What is troublesome about these results is not necessarily that the women interviewed seem to have less direction than the men regarding careers, but that the lack of certainty seems to be based on the assumption that they will one day have a family. Their choices should not necessarily be criticized either. According to “The Hill,” “High-achieving women are forgoing families at rates not observed among high-achieving men.” So while these BYU students may or may not have been socialized to feel that they need to conform their professional pursuits to meet the constraints of motherhood, the reality of the workplace is that working mothers are discriminated against in the form of pay, promotions, and even in being considered for the job in the first place. This is an important form of gender inequity.

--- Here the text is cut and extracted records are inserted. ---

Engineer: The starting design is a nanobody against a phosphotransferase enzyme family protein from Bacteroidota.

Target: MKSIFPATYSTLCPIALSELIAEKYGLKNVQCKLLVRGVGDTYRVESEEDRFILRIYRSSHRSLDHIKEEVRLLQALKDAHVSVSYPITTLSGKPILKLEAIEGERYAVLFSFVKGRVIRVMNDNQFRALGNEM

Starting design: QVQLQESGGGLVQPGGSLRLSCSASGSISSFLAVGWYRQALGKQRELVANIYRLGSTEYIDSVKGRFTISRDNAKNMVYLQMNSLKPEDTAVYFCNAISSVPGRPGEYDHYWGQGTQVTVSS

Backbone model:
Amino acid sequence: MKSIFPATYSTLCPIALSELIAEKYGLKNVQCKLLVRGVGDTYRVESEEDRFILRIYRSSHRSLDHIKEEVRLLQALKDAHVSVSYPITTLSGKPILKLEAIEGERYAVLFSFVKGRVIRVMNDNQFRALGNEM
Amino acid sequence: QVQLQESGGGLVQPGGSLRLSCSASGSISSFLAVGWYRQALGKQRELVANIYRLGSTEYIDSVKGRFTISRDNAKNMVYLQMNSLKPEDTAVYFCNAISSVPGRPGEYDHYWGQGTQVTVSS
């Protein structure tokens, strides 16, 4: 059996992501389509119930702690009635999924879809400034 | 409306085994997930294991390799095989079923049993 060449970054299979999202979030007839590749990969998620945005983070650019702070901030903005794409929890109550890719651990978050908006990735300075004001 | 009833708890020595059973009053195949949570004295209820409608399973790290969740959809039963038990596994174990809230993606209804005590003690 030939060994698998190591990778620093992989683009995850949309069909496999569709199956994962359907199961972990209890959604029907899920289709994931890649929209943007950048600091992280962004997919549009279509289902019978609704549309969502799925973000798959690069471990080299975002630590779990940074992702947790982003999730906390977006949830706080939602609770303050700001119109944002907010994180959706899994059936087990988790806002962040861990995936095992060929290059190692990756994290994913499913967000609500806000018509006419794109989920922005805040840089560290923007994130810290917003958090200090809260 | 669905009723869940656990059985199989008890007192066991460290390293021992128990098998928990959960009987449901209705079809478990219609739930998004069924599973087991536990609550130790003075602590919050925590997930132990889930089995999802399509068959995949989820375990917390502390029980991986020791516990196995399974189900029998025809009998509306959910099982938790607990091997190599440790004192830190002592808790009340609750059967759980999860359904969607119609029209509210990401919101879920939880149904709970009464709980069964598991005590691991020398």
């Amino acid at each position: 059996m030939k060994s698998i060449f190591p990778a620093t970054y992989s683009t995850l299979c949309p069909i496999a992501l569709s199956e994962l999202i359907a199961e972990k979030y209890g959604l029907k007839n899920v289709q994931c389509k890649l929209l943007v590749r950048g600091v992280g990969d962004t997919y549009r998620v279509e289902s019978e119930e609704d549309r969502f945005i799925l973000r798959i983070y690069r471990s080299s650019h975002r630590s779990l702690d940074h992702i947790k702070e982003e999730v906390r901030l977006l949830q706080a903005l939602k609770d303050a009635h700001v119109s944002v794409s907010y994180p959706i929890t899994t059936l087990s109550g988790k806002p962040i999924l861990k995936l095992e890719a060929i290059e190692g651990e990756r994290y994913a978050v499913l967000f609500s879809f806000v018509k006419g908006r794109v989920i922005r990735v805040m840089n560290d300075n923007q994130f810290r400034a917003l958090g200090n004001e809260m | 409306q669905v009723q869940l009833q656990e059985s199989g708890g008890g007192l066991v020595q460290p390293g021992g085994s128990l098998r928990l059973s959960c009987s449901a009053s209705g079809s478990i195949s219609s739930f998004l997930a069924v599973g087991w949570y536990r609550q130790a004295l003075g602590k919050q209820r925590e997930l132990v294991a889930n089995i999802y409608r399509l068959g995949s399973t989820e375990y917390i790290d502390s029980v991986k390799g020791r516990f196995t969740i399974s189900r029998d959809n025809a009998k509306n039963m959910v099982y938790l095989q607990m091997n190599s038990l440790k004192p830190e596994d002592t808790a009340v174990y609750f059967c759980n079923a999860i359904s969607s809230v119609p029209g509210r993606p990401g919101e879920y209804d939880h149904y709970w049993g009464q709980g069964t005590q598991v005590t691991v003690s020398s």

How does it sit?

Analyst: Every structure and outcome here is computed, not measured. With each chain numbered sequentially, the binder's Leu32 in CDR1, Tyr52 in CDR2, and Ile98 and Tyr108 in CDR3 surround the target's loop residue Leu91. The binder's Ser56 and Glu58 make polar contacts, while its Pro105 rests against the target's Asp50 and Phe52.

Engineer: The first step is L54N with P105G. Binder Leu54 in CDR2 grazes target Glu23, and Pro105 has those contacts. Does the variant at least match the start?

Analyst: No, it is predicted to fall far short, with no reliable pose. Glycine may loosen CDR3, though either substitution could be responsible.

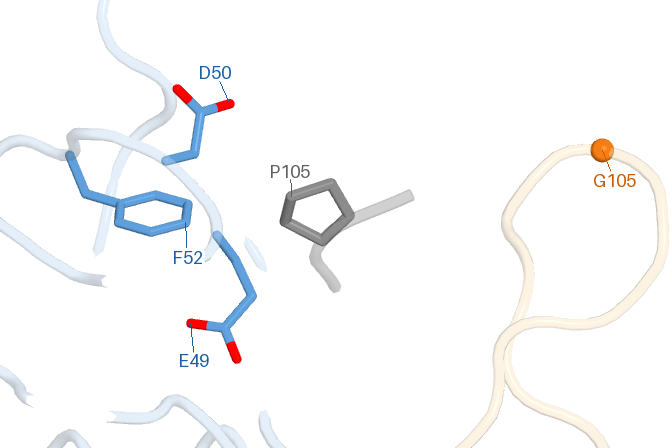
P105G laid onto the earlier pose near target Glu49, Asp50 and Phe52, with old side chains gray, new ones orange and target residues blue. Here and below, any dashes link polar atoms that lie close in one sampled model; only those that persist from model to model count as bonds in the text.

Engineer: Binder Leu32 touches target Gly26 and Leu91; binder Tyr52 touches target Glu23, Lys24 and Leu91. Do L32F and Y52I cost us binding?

The presumption of a future lifestyle of which one can never be certain seems to be the guiding light of those interviewed here. While there is nothing wrong with planning for the future, it seemed that many were not taking into account current realities, but rather they were doing things that were seen socially as conducive to raising a family, and this differed a huge amount according to gender. Whether the gender differences were simply based on individual interests, or whether there really were social factors that influenced their choices would have to be studied more extensively.
Dey, Judy Goldberg, and Catherine Hill. "Behind the Pay Gap." AAUW Educational Foundation. Washington, DC (2007): 2-41.
Budig, Michelle. "Parenthood exacerbates the gender pay gap." The Hill’s Congress Blog. N.p., 30 2012. Web. 12 Nov 2012. <http://thehill.com/blogs/congress-blog/economy-a-budget/121869-parenthood-exacerbates-the-gender-pay-gap>.
Stephanie Coontz. "The Myth of Male Decline." New York Times Sunday Review [New York City] 29 September 2012, n. pag. Web. 12 Nov. 2012. <http://www.nytimes.com/2012/09/30/opinion/sunday/the-myth-of-male-decline.html?pagewanted=all&_r=0>.
“The Family: A proclamation to the world.” The Church of Jesus Christ of Latter-day Saints. 23 Sept. 1995.